Other developing countries do not want to experience the debt crises faced by Sri Lanka, Pakistan and now Laos, although more will sadly be engulfed as U.S. dollar liquidity becomes tighter. The fact that all three countries were significant recipients of Chinese lending doesn’t necessarily make BRI-related loans the cause of their problems, but it does makes it easier for critics to argue that they are.

The BRI should also continue to motivate the G-7. While the initiative’s lending volumes reportedly slowed last year, it continues to get cash out of the door. That is clearly a key consideration in developing countries themselves, and one that challenges the PGII’s backers to match their rhetoric about high standards and transparency with the delivery of cash to projects. While transparency matters, trying to enforce G-7 standards in developing country infrastructure projects seems counter-productive. We do not live in a perfect world.

If it fails to recognise this, the West risks giving the appearance that it is all talk and no action. China did not fail to point out that the PGII is already a rehash of the Build Back Better World Initiative announced at the previous G-7. “[T]he international community wants to see real money and projects that actually benefit people,” said Foreign Ministry spokesperson Zhao Lijian.

Quite so.
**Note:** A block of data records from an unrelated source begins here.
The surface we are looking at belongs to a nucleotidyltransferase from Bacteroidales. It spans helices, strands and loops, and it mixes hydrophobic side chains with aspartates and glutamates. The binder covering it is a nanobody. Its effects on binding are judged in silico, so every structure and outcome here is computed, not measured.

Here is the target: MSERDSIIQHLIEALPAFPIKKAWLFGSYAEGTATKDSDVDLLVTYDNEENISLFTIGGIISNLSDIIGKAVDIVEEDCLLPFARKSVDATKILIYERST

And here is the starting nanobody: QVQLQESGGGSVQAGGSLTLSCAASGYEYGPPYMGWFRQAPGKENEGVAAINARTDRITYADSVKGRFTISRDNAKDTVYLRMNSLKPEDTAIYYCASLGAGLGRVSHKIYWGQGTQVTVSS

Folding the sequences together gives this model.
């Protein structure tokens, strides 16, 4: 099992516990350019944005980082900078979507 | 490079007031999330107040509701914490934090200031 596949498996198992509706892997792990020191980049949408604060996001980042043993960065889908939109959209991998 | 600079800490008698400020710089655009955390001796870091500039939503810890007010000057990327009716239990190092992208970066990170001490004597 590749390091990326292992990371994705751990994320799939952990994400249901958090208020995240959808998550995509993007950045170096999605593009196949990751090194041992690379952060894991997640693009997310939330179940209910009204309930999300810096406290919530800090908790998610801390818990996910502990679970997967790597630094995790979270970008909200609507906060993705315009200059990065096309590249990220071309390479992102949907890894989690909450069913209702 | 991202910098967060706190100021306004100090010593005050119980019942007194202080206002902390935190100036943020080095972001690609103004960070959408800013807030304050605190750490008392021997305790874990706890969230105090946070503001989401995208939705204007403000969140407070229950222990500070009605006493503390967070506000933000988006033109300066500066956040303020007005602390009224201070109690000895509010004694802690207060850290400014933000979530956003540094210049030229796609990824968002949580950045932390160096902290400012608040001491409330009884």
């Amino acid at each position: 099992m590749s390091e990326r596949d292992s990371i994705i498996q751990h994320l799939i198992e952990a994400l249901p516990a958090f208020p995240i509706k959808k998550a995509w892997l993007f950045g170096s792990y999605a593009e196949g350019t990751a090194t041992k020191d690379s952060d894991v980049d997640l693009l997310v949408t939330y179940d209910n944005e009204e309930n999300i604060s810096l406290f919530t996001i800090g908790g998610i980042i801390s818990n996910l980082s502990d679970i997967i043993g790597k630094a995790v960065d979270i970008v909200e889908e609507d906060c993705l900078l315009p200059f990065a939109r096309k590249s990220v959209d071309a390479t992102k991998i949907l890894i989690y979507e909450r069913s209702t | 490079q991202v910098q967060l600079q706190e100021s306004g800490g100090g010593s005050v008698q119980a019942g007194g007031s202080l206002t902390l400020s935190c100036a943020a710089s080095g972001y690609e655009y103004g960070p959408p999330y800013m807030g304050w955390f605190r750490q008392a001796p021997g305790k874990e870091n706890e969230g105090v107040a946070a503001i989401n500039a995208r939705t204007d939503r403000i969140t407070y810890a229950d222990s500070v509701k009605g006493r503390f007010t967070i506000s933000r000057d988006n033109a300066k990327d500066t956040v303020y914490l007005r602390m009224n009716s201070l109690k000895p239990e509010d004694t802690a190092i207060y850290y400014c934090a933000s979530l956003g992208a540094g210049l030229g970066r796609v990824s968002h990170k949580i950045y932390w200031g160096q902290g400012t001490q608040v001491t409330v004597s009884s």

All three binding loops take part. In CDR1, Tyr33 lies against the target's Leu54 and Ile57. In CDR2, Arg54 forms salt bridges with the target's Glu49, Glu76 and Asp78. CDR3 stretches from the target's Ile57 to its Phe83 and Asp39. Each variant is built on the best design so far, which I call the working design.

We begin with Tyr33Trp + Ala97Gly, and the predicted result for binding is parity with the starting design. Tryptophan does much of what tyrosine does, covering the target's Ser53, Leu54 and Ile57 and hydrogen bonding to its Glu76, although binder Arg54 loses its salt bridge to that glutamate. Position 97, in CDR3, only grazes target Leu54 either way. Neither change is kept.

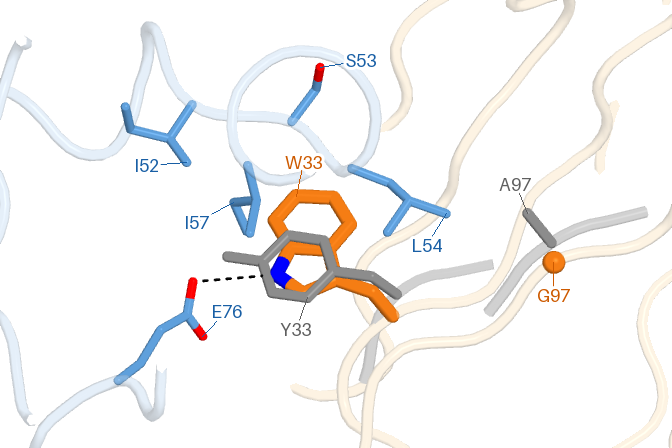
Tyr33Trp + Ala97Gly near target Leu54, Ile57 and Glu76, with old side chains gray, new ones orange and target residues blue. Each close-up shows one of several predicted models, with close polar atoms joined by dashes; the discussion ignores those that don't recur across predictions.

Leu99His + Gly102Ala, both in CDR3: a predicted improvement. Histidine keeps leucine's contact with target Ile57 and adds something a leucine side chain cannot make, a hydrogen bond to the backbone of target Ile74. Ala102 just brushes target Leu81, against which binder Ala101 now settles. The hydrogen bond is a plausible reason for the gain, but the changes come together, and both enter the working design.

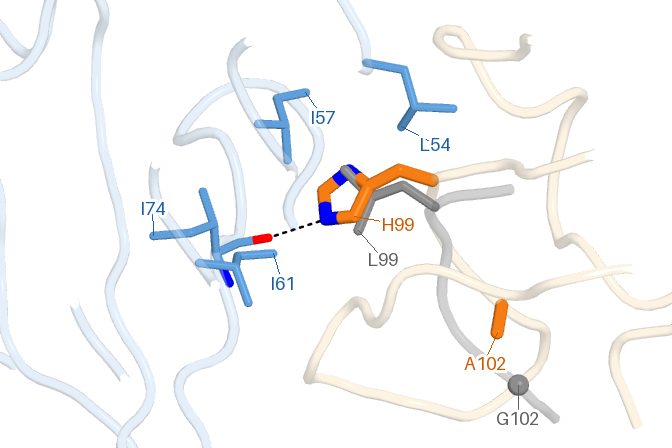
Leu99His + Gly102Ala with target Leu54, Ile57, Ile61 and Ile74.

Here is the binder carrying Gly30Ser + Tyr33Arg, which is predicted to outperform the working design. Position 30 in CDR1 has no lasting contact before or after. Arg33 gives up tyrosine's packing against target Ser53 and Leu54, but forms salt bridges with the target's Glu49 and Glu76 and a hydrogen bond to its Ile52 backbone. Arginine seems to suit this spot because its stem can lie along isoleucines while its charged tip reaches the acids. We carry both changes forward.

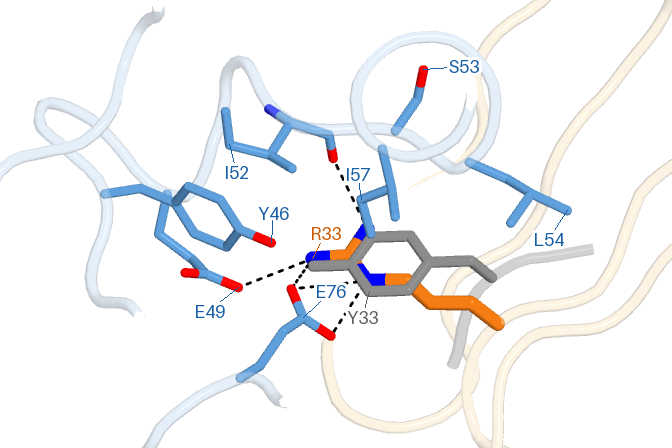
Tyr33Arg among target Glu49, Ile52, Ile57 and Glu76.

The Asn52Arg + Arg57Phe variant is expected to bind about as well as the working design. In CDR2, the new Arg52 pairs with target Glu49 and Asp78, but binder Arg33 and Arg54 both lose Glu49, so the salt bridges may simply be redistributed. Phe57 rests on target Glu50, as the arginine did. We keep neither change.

But the BRI and PGII alike will have to grapple with the eternal problem of how to “crowd in” more private capital in order to make that kind of impact. The state-directed funds available from China and the G-7 are obviously massive, but perhaps not the US$2.6 trillion a year needed.

Competitive advantages

Attracting that private capital means making infrastructure projects “bankable” to a broad range of global lenders and investors. This in turn requires that they are commercially viable and that outside investors have strong legal protections under the terms of financing arrangements.

It will also make it critical that projects align with the climate goals of the Paris Agreement. Green finance may be going through a rough patch in 2022 – along with everything else – but that is not going to change the biggest global asset managers’ and banks’ plans to decarbonise their portfolios by mid-century.

Competition should help global infrastructure investment negotiate these dynamics better.

It should help to balance out potentially competing priorities, such as speed and delivery against robust standards; or a faster energy transition against a more just one.

It empowers recipient countries at a time when funding conditions are weak, but the need for climate-resilient infrastructure has never been so urgent. And it creates an incentive for China and the G-7 to find effective ways to involve private capital in infrastructure, which is the only way to close the infrastructure gap.

Most of the time, great power rivalries are rightly an acute cause of concern for other countries. Provided that today’s geopolitical tensions don’t overheat, though, the arms race for ports, bridges and railways has the potential to do a lot of good in an imperfect world.